A NEW BOOK alleges that Scotland’s most famous dog has been misrepresented for over a century.
Greyfriars Bobby, famed companion of Jock Gray has long been thought of as a Skye Terrier however the new book suggests he was actually a Dandie Dinmont Terrier.
Two Crufts judges who have been researching the breed of the famed pooch are Mike Macbeth from Canada and Paul Keevil from England and have been working on the book since 2020.
They believe that due to the immense popularity of the Dandie Dinmont in Scotland at the time and the fact there were over fifty breeders in Edinburgh at the time of Bobby’s life, he would have been one of them.

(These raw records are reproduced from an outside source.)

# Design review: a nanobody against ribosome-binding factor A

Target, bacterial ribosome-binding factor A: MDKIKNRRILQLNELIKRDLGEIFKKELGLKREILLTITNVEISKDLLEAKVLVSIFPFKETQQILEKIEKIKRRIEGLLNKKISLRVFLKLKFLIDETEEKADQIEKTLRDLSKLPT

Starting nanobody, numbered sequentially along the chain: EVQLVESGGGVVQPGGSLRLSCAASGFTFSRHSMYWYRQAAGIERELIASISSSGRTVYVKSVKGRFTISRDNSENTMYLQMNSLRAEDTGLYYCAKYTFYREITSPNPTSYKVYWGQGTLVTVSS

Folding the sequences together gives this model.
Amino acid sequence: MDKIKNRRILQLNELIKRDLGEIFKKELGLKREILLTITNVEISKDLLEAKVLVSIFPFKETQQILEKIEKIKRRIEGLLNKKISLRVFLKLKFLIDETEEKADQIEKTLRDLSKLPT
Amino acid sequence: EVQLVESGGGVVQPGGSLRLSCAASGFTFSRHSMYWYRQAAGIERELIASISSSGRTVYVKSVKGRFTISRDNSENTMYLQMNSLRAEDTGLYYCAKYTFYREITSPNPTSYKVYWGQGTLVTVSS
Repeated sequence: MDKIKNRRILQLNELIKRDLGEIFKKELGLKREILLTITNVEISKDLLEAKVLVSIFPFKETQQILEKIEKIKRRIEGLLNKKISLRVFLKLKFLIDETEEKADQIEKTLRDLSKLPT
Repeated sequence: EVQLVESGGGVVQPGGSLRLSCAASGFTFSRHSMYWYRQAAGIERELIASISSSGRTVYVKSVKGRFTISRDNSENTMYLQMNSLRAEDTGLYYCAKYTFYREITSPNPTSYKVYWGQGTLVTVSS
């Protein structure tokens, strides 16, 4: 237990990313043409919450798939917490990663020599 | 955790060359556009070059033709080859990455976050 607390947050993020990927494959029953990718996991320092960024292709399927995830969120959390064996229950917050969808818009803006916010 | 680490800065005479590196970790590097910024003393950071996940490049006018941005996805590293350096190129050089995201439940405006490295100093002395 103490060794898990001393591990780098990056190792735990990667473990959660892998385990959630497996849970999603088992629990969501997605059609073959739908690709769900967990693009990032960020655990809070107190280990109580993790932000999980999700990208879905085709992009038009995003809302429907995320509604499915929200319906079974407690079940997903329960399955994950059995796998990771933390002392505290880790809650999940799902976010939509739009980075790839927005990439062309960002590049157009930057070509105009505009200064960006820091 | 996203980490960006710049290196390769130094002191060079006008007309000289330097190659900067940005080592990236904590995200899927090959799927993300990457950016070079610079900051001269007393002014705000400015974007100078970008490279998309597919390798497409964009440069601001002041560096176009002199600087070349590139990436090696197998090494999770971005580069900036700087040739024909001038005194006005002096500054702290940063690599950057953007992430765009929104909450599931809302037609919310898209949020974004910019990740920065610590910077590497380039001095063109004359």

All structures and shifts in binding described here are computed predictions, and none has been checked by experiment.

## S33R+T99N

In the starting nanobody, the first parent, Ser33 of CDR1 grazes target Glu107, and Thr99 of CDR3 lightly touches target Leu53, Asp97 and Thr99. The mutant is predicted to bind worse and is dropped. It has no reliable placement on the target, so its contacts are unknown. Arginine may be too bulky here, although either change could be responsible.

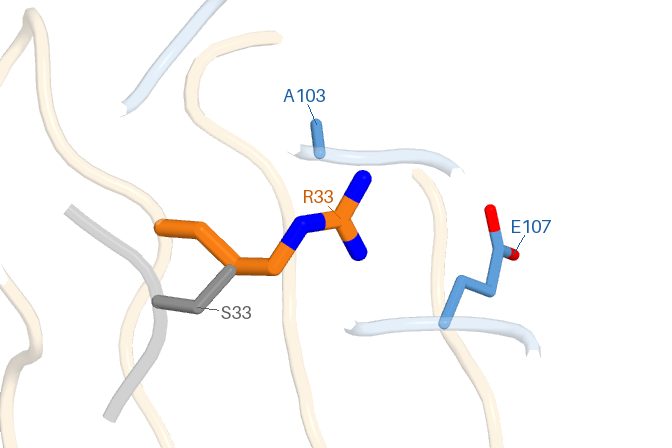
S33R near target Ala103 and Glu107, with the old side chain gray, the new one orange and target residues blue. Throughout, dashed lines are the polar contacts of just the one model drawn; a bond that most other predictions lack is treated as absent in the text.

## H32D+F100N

The breed was developed in the Borders whereas Skye terriers tended to be confined to the Isle of Skye, 255 miles away without the benefit of a bridge or motorway.
All the early newspaper articles and sightings never suggest Bobby was a Skye terrier.
In fact, he was almost always referred to as a “Scotch Terrier”, a term used colloquially to describe the Dandie.
Speaking today, Mike Macbeth, president of the Canadian Dandie Dinmont Terrier Club said: “There have been so many competing stories about Greyfriar’s Bobby that the truth has faded like the mist on an Edinburgh morning.
“But the more I researched him for our book “The Dandie Dinmont Terrier, the True Story of Scotland’s Forgotten Breed”, the facts led to only one conclusion: that Greyfriar’s Bobby had to be a Dandie Dinmont Terrier.”